Un objet technique automatisé se lit sur deux circuits parallèles. La chaîne d’énergie alimente, distribue, convertit et transmet la puissance jusqu’à l’action. La chaîne d’information acquiert, traite et communique les données qui décident du moment. L’une agit, l’autre commande, et leur point de rencontre explique tout le comportement de la machine.
Deux circuits, deux natures de grandeur
La confusion la plus tenace consiste à traiter les deux chaînes comme deux moitiés d’un même tuyau. Elles ne transportent pas la même chose et n’obéissent pas aux mêmes lois.
L’énergie se compte en joules, son débit en watts, et elle se dégrade à chaque passage. Le théorème publié par Sadi Carnot en 1824 fixe une limite haute au rendement de toute machine thermique, indépendamment de la qualité de sa fabrication. Aucune astuce de conception ne franchit ce plafond : une partie de ce qui entre repart en chaleur.
L’information obéit à une logique opposée. Un état capté se recopie autant de fois que nécessaire sans que l’original s’appauvrisse, et son transport coûte une énergie sans commune mesure avec celle qu’il commande. Un signal de quelques milliampères déclenche un moteur de plusieurs kilowatts. Cette information circule sous forme de valeurs codées, sujet détaillé dans le codage en base 2.
Retenir ce contraste évite l’erreur de raisonnement classique : la chaîne d’information ne fournit jamais la puissance de l’action, elle décide seulement de son déclenchement.
La chaîne d’énergie, quatre fonctions en cascade
Le circuit de puissance se découpe en quatre maillons ordonnés. Chacun reçoit ce que lui livre le précédent et le remet dans une forme exploitable par le suivant.
- Alimenter : capter l’énergie à la source. Prise secteur, batterie, panneau photovoltaïque, réservoir de carburant, air comprimé du réseau d’atelier.
- Distribuer : laisser passer ou bloquer, sur ordre. Contacteur, relais, variateur, distributeur pneumatique, interrupteur commandé.
- Convertir : changer la nature de l’énergie. Moteur pour aller vers du mouvement, lampe vers de la lumière, résistance vers de la chaleur, haut-parleur vers du son.
- Transmettre : acheminer l’énergie convertie jusqu’au point d’application, en adaptant vitesse et effort. Courroie, engrenage, chaîne, vis sans fin, réducteur.
La fonction convertir concentre l’essentiel des pertes, et le législateur européen s’y intéresse de près. Le règlement (UE) 2019/2020 du 1er octobre 2019 a retiré du marché européen, depuis le 1er septembre 2023, la plupart des lampes halogènes, dont les capsules G4, G9 et GY6.35, ainsi que les tubes fluorescents T8 de 600, 1 200 et 1 500 millimètres. Motif unique : une lampe halogène convertit en lumière une fraction dérisoire de l’électricité qu’elle reçoit, le reste partant en chaleur.

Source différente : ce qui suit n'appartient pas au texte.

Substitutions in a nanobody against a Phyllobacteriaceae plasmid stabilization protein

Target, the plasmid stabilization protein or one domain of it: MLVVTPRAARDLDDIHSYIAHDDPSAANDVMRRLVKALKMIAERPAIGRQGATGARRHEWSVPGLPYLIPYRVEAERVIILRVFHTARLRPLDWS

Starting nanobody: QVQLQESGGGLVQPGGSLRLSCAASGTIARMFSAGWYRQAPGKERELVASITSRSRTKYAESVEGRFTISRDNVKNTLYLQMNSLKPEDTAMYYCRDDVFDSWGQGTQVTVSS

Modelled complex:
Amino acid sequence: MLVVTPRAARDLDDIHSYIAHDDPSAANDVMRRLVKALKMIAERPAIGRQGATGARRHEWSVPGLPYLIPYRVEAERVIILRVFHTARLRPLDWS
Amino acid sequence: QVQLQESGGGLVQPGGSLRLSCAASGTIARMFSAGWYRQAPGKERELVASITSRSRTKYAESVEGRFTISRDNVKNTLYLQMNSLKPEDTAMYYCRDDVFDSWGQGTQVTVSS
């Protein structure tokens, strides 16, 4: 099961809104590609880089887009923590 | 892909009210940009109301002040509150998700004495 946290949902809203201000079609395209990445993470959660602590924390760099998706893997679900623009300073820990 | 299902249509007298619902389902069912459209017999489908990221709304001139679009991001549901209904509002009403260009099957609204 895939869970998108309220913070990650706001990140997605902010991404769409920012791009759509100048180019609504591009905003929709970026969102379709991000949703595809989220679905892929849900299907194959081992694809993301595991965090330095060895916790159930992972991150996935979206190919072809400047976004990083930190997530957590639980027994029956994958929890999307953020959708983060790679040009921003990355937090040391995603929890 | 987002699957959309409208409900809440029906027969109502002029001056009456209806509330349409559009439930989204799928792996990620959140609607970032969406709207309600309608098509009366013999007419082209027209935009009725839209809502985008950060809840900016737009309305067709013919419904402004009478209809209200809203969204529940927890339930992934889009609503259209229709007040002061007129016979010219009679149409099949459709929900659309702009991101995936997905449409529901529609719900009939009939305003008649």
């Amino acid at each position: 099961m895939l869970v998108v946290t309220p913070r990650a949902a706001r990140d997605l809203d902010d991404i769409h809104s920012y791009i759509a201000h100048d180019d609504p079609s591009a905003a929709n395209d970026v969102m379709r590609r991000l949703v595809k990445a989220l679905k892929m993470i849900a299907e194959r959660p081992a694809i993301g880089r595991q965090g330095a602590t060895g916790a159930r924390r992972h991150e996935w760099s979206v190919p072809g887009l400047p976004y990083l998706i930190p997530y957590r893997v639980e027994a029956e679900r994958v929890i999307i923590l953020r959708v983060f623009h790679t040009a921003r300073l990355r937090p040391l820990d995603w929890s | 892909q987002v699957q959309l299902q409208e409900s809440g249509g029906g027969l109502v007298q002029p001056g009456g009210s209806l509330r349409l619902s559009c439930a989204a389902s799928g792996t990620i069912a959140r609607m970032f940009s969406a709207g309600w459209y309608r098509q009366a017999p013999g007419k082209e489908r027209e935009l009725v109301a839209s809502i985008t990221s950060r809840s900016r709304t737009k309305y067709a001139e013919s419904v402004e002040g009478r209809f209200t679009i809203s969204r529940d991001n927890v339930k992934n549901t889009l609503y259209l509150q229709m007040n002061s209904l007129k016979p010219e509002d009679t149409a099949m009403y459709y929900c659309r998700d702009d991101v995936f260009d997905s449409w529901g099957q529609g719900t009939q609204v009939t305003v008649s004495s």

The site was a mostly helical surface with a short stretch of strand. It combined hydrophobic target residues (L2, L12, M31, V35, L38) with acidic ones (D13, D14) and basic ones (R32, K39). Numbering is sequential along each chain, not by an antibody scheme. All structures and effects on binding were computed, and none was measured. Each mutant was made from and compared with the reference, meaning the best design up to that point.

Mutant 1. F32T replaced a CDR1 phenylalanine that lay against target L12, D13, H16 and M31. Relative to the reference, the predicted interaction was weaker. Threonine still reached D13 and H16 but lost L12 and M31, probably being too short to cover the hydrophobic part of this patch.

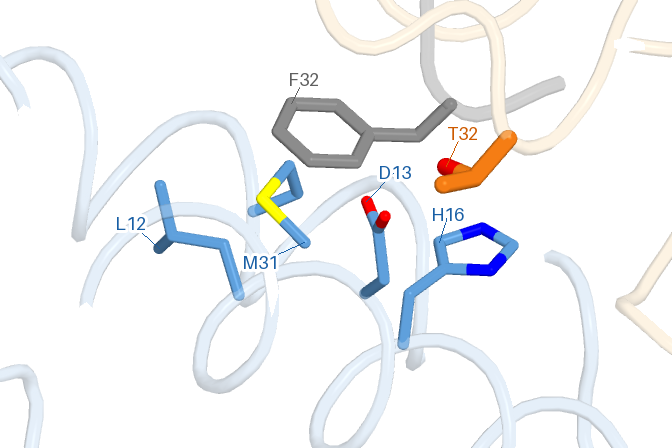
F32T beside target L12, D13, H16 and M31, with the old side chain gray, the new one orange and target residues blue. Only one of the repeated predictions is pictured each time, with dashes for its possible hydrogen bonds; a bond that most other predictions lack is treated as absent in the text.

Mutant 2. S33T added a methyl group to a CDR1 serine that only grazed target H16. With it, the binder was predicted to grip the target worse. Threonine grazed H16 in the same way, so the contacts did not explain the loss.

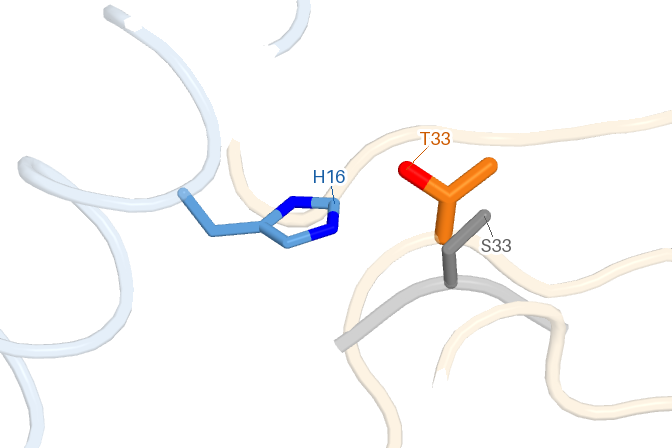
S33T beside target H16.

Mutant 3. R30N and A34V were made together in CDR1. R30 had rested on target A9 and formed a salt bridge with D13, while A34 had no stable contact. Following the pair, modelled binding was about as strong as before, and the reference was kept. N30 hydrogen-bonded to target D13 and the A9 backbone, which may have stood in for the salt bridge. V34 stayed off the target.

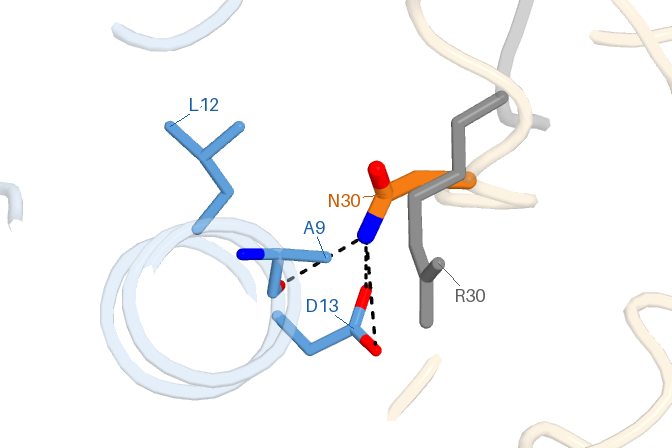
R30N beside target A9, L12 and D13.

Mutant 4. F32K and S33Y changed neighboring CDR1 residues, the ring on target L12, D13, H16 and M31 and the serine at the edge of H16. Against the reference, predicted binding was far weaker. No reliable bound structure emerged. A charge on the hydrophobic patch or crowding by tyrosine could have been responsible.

Le rendement se lit maillon par maillon
Un rendement global n’est jamais la moyenne des maillons : c’est leur produit. Trois étages à 90 % ne donnent pas 90 % mais un peu plus de 72 %. Le maillon faible pèse donc bien plus lourd que ne le suggère son chiffre isolé.

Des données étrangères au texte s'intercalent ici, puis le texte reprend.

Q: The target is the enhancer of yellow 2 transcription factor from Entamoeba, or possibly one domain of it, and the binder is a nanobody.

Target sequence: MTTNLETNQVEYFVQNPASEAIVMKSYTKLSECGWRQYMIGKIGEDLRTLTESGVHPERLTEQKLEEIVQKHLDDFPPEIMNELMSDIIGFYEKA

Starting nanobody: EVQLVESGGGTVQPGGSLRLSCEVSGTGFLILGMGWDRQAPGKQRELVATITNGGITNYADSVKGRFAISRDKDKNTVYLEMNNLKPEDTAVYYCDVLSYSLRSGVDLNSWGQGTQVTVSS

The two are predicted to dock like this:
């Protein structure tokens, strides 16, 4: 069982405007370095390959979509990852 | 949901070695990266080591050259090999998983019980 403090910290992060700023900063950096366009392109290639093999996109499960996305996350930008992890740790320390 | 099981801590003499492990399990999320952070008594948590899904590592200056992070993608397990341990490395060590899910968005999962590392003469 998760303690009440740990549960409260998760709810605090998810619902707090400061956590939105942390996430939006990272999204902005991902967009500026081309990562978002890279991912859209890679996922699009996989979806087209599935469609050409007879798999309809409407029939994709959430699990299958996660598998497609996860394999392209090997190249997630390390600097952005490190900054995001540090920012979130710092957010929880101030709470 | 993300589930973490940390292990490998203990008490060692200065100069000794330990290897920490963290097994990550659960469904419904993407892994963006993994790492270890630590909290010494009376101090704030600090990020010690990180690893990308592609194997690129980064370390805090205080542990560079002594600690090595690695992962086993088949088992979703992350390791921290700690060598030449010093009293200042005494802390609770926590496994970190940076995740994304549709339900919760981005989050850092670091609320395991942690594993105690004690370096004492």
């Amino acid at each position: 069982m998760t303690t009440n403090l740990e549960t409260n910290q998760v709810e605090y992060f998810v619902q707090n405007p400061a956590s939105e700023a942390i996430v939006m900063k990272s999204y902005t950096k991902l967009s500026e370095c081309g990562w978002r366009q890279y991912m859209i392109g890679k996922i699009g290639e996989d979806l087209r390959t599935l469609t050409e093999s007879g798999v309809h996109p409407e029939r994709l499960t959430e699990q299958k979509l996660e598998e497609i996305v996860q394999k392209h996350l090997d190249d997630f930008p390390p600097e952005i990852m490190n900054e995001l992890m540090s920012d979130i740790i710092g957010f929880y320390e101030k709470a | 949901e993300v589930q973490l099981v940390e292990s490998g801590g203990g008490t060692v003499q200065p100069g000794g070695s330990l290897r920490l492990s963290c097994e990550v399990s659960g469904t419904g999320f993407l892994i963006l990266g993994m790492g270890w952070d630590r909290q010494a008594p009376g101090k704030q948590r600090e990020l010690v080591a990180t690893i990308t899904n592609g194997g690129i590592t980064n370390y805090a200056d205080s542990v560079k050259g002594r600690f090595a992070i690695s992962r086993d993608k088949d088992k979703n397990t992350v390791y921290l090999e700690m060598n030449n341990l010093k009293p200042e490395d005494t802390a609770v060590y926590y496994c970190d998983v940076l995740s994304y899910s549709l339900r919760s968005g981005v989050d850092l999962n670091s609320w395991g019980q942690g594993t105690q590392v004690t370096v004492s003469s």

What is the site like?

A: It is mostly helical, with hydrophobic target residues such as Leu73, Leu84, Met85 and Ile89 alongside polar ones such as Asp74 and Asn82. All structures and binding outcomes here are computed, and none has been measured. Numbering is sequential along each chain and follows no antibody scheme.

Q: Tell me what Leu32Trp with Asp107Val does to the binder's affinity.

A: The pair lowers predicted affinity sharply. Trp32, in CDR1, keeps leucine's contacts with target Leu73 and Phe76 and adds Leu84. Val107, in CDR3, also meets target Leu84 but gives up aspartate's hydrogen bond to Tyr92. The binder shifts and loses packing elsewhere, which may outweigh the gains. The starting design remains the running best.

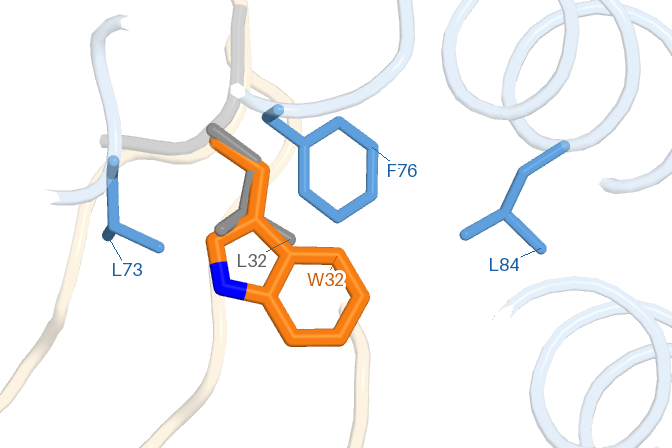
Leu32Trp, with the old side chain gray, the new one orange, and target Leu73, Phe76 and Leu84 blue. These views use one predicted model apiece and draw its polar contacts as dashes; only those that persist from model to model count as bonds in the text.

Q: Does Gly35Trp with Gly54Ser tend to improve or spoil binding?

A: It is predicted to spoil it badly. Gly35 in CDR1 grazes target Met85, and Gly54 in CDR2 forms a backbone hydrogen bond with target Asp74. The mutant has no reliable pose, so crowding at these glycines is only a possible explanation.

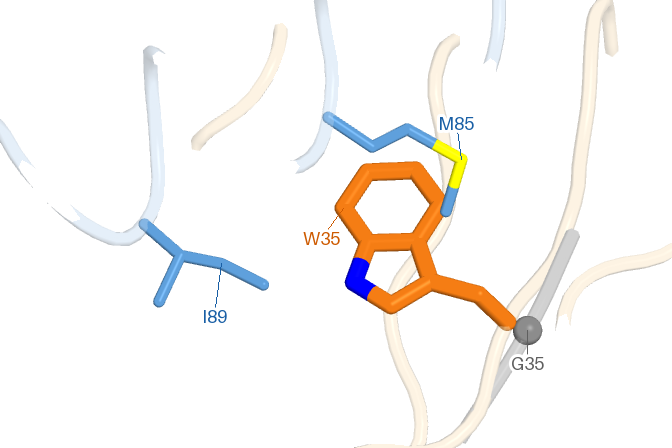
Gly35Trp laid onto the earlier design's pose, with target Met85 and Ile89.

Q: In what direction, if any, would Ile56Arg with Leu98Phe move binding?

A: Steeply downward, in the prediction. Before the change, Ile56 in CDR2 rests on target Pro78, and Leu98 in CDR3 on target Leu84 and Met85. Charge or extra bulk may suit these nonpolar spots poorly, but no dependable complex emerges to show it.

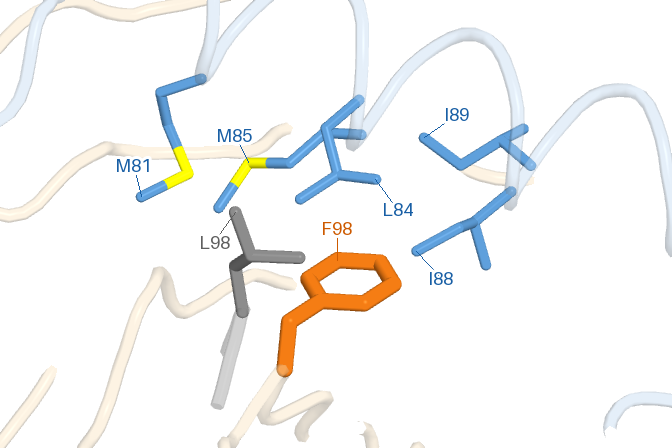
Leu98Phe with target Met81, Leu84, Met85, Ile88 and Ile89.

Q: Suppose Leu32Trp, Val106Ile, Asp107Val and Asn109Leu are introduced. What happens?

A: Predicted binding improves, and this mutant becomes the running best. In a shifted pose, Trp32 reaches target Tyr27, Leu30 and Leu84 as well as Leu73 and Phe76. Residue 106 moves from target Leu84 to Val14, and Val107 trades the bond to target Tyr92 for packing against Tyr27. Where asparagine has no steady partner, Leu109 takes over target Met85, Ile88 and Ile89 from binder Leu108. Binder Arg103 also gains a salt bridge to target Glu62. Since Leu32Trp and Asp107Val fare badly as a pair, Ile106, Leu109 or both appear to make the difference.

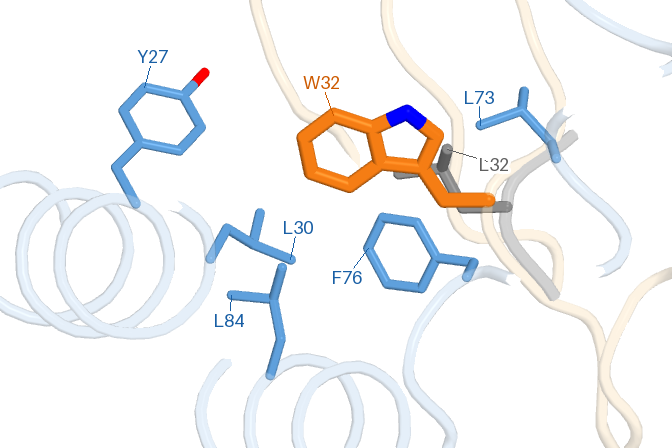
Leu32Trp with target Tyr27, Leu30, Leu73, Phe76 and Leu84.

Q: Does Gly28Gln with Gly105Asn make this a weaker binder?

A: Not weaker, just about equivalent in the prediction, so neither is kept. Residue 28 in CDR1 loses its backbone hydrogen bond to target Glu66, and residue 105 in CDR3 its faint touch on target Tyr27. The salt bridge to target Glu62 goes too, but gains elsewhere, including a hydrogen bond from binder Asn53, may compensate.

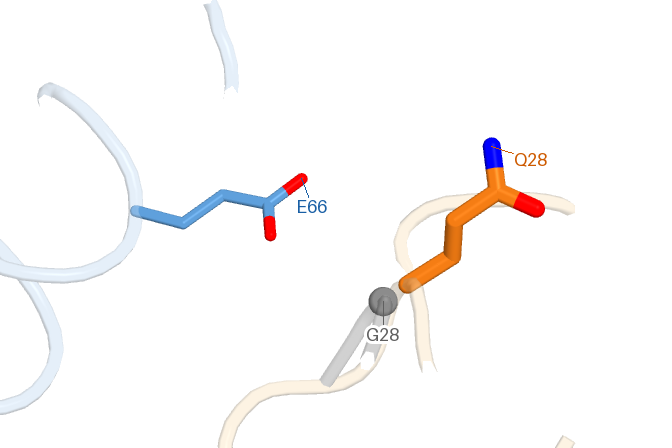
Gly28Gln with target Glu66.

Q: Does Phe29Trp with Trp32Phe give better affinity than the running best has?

Sur les moteurs électriques, le règlement (UE) 2019/1781 du 1er octobre 2019 a élargi le périmètre réglementé de 0,12 kW à 1 000 kW. Depuis le 1er juillet 2021, un moteur de 0,12 à moins de 0,75 kW doit atteindre au minimum la classe IE2, et un moteur de 0,75 kW et plus la classe IE3. Depuis le 1er juillet 2023, les moteurs de 75 à 200 kW à 2, 4 et 6 pôles relèvent de la classe IE4. Ces classes s’appuient sur les normes CEI 60034-30-1 et CEI 60034-2-1, et les rendements associés dépassent 95 % sur les fortes puissances.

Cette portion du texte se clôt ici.